Ontario party leaders fling mud over minimum wage at Plowing Match

Ontario party leaders didn't get to drive tractors at this year's International Plowing Match, but they did debate the Wynne government's plan to bring in a $15 minimum wage by 2019.

Wet weather washes out photo opp but with election looming, leaders asked about farmers' costs

Ontario Premier Kathleen Wynne said Tuesday the Ontario Liberals won't waver from their plan to implement a $15 minimum wage by 2019. (Dave Chidley/Canadian Press)

Overnight rain and mucky fields meant that at this year's International Plowing Match, Ontario's party leaders didn't get to try their hand at driving a tractor. 
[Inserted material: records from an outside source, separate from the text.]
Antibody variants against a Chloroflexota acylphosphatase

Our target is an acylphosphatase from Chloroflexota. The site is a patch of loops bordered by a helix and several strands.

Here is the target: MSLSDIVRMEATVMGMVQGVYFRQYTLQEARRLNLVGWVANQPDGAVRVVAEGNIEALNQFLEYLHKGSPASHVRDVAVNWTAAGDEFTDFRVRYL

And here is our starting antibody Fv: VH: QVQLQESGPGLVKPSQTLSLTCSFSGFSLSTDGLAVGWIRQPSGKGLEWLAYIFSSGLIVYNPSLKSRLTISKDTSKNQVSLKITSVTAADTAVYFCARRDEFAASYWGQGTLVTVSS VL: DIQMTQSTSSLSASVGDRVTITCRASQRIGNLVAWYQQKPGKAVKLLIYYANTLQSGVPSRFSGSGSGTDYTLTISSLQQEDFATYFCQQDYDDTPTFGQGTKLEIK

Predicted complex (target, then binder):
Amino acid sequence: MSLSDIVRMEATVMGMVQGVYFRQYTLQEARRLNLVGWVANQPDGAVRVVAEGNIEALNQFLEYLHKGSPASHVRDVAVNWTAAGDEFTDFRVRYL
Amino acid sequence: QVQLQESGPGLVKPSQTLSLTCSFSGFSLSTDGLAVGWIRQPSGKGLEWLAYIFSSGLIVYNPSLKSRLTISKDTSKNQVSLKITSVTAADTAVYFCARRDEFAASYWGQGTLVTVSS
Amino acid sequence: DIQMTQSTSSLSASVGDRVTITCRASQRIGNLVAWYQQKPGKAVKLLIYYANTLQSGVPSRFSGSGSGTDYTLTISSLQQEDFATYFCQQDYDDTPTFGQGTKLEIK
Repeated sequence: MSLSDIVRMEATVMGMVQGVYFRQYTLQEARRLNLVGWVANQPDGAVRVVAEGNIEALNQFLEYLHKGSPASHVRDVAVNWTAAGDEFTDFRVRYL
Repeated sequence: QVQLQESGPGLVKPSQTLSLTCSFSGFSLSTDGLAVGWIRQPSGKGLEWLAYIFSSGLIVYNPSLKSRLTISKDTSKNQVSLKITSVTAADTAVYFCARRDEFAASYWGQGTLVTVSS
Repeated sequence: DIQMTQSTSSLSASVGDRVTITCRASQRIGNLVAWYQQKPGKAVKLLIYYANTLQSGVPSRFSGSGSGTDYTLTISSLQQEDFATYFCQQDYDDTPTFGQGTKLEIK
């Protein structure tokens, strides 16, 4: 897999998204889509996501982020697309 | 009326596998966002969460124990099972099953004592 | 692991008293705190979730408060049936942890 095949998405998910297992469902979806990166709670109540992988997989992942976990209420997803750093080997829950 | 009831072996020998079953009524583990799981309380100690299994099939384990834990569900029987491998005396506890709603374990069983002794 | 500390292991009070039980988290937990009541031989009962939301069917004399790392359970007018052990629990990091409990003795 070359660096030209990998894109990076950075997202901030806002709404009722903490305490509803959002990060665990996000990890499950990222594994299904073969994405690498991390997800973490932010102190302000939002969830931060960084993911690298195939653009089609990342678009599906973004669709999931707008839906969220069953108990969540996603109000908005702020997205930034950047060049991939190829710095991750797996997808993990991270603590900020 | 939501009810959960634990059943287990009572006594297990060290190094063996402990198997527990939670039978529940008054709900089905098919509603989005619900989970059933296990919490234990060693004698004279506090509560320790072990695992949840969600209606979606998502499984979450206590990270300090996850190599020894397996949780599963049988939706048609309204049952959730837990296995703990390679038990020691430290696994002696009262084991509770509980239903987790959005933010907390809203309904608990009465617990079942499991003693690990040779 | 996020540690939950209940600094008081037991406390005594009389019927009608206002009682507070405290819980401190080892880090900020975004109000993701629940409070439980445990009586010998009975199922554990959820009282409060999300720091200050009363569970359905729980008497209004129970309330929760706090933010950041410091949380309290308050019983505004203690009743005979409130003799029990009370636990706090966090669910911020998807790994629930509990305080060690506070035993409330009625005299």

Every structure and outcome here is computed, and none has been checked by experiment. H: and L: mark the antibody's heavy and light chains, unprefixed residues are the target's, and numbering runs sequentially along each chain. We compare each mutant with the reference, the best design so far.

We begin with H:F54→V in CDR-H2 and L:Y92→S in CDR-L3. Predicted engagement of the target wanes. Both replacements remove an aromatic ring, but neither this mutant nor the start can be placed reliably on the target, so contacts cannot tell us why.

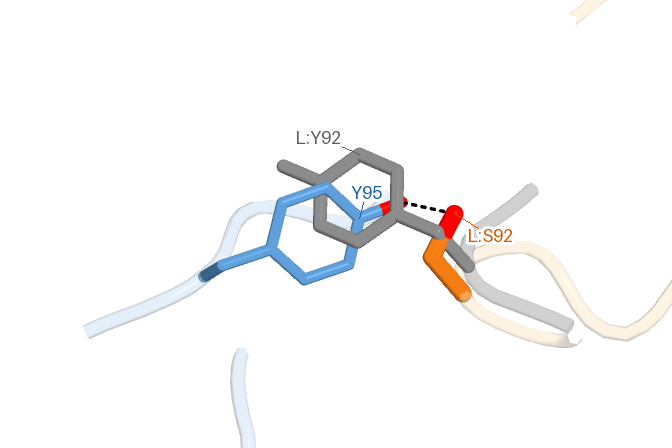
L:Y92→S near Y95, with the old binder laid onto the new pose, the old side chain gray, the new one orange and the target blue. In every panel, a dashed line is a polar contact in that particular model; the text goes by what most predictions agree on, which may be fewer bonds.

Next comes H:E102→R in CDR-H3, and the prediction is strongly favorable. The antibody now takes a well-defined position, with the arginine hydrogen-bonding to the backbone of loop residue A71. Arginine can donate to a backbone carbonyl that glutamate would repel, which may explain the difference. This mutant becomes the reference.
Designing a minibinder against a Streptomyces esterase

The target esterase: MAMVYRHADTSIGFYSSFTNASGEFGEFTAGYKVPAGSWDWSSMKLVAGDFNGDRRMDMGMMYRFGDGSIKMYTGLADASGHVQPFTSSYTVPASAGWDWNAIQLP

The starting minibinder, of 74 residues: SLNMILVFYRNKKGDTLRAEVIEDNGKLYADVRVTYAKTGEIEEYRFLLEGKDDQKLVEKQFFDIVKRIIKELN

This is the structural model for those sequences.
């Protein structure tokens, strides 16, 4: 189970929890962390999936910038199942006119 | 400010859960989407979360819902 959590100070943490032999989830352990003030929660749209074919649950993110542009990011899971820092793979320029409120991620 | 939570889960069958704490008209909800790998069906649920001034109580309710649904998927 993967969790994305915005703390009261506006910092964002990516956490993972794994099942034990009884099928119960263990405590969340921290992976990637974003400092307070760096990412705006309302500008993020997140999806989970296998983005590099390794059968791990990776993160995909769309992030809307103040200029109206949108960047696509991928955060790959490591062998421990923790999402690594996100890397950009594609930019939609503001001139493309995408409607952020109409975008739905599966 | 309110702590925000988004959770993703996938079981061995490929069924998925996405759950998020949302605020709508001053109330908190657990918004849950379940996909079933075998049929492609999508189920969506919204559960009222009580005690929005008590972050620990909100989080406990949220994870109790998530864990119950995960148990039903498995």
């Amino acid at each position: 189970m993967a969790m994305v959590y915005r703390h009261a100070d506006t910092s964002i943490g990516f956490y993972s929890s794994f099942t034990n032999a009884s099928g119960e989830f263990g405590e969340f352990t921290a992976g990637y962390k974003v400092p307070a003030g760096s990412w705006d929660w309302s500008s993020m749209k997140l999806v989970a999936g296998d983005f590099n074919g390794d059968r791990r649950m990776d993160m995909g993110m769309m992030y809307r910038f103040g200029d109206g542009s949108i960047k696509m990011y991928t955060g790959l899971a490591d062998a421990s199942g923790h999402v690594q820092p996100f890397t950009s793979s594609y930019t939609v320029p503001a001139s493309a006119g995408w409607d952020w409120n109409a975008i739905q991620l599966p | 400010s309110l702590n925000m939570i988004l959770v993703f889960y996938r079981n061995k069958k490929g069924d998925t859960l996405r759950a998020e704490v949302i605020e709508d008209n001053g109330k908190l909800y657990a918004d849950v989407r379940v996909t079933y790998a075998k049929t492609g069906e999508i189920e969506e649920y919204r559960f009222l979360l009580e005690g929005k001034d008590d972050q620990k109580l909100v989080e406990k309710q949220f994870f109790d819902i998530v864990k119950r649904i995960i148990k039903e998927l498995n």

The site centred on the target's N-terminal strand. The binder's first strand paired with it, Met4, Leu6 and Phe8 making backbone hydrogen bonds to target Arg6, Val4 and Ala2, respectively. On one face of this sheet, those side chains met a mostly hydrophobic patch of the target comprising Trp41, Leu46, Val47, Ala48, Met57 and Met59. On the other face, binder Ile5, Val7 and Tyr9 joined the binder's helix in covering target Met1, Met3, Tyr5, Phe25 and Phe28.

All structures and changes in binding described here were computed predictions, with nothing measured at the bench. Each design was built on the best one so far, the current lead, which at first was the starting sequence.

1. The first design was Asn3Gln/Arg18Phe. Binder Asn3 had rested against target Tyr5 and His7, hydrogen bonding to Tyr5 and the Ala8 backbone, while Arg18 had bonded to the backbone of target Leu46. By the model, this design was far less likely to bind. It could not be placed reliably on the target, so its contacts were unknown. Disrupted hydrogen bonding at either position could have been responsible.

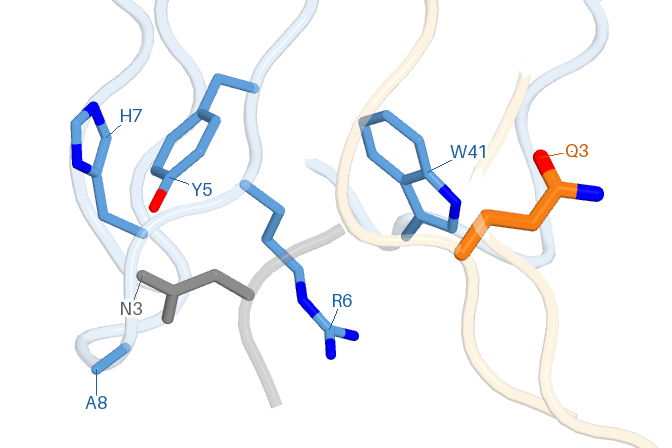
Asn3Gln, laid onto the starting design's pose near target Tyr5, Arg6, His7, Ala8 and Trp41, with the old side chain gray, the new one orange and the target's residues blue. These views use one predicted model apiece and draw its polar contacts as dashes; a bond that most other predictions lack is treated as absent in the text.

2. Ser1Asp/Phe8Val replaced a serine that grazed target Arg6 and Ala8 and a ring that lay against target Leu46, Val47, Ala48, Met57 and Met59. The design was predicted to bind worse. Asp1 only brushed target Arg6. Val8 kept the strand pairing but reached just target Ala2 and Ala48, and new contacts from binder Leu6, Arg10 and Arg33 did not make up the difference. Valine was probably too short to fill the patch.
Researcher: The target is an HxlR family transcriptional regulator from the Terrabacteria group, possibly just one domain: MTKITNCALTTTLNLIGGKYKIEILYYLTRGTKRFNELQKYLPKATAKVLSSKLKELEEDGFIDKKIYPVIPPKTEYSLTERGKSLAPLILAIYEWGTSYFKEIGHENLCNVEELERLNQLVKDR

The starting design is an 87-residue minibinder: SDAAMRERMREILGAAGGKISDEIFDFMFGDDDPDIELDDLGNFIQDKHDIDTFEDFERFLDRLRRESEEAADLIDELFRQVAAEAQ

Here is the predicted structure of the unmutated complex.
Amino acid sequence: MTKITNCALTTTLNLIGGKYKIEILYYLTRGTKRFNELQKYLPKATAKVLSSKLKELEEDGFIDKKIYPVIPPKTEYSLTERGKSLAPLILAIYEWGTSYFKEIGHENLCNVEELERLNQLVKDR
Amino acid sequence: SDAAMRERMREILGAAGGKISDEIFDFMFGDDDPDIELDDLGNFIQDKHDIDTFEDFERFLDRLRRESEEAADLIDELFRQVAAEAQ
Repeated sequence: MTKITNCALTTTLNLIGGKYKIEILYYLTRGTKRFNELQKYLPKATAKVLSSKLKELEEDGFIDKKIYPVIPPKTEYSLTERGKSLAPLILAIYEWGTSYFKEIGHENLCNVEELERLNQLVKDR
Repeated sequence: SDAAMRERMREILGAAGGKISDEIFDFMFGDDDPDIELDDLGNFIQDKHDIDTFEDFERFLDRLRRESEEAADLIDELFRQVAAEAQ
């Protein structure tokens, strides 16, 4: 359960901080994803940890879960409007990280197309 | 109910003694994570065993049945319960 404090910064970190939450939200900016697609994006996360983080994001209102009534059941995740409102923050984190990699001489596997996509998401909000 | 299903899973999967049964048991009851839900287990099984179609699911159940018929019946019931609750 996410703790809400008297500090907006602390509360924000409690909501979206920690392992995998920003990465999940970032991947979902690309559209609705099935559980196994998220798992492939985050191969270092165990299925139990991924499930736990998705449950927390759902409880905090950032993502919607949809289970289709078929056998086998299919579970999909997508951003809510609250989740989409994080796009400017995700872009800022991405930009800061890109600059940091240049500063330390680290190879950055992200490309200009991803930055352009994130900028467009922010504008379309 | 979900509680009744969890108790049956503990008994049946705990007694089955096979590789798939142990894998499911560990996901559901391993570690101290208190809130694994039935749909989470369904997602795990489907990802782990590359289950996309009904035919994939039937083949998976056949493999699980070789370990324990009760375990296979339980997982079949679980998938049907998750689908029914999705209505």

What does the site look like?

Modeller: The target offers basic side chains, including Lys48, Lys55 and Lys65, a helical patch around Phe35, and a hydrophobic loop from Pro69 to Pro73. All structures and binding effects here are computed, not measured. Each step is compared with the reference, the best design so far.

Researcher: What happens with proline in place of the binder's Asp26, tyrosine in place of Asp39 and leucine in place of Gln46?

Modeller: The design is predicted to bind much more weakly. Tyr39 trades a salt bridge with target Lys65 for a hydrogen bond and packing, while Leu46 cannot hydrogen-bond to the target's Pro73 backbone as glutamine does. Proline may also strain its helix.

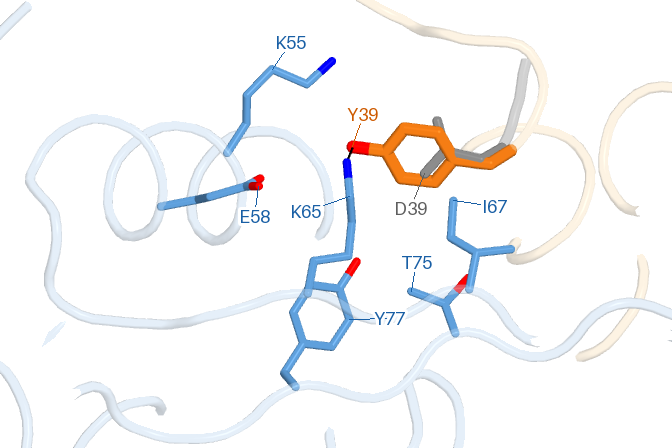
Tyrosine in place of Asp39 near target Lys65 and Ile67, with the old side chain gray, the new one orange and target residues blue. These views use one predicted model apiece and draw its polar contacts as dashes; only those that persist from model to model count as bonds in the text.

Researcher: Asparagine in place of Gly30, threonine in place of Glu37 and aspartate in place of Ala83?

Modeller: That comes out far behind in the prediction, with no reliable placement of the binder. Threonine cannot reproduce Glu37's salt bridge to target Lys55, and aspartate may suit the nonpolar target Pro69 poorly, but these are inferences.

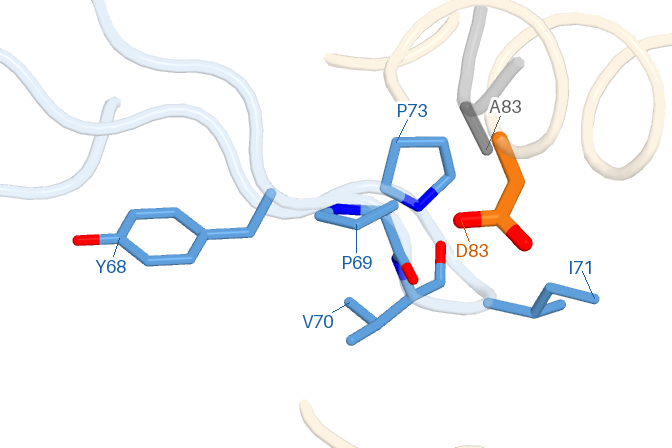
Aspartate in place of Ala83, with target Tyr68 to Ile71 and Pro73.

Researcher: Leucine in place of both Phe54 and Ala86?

It's become a must-attend event for all party leaders. But this year there won't be the obligatory photos of Premier Kathleen Wynne, NDP Leader Andrea Horwath or Patrick Brown of the PCs doing their best to cut a furrow while the cameras click.

Many Ontario farmers struggled with too much rain this spring and on Tuesday's plowing match it was no different. Overnight showers reduced fields to muck, forcing organizers to cancel the politicians' plowing match. 

The event remains a key forum to spotlight the parties' policies that affect agriculture in a province that generates almost one quarter of Canada's total farm revenue.  

Muddy conditions meant the leaders of Ontario's political parties couldn't take part in the traditional plowing match. This year's event was held in Walton, just east of Goderich. (Andrew Lupton/CBC)

Now in its 100th year, the International Plowing Match moves to a different farm each year. This year it's being held in Walton, just east of Goderich, in farm-rich Huron County.  

​And while there was no plowing, there was a fair bit of mud-slinging as party leaders debated the Wynne government's controversial plan to bring in a $15 minimum wage. 

If passed by the Legislature, Ontario's minimum wage would increase from its current $11.40 an hour to $14 at hour on Jan. 1, 2018, then up to $15 to start 2019. 

With an election coming in the spring and a sizeable media contingent on hard, party leaders couldn't resist the temptation to slam each other.

Brown said farmers are telling him the wage hike is too much too soon. 

When asked about the challenges the wage jump poses, Wynne vowed to work with Jeff Leal, the minister for small business and argiculture, to ensure both sectors are supported through the transition.

However she said the $15 wage will remain Liberal policy. 

Ontario bean grower Jim Gowland said Ontario's proposed $15 minimum wage puts pressure on farmers whose crops trade at market values, making it impossible to pass the extra costs on. (Andrew Lupton/CBC)

"In this province that is so wealthy ... when we've got people working fulltime who have to go to the food bank, that's not good enough," she said.

​Brown said the province should lengthen the transition period to ensure small business owners and farmers have more time to adapt.

Ontario Progressive Conservative Leader Patrick Brown told reporters Tuesday in Walton, Ont., that the Liberals' plan to bring in a $15 minimum wage was done too quickly. (Andrew Lupton/CBC)

Horwath said her party has long pushed for a minimum wage increase and wonders why the Liberals didn't do it sooner. 

"It's reprehensible that on the eve of an election, which is coming very shortly, that's when this premier decides that she's suddenly going to wake up and hear the struggles of working people in this province." 

Jim Gowland, whose family farms beans in Teeswater, Ont., said the wage hike puts pressure on farmers like him, who he said can't simply raise the price of their crops to cover the extra costs.

"As farmers, we don't begrudge people earning a good living and making more money, but we have to bear that cost somewhere within our production," he said. "We are an open commodity. There's international pricing so we can't just pass the cost on, we have to absorb it within our operations."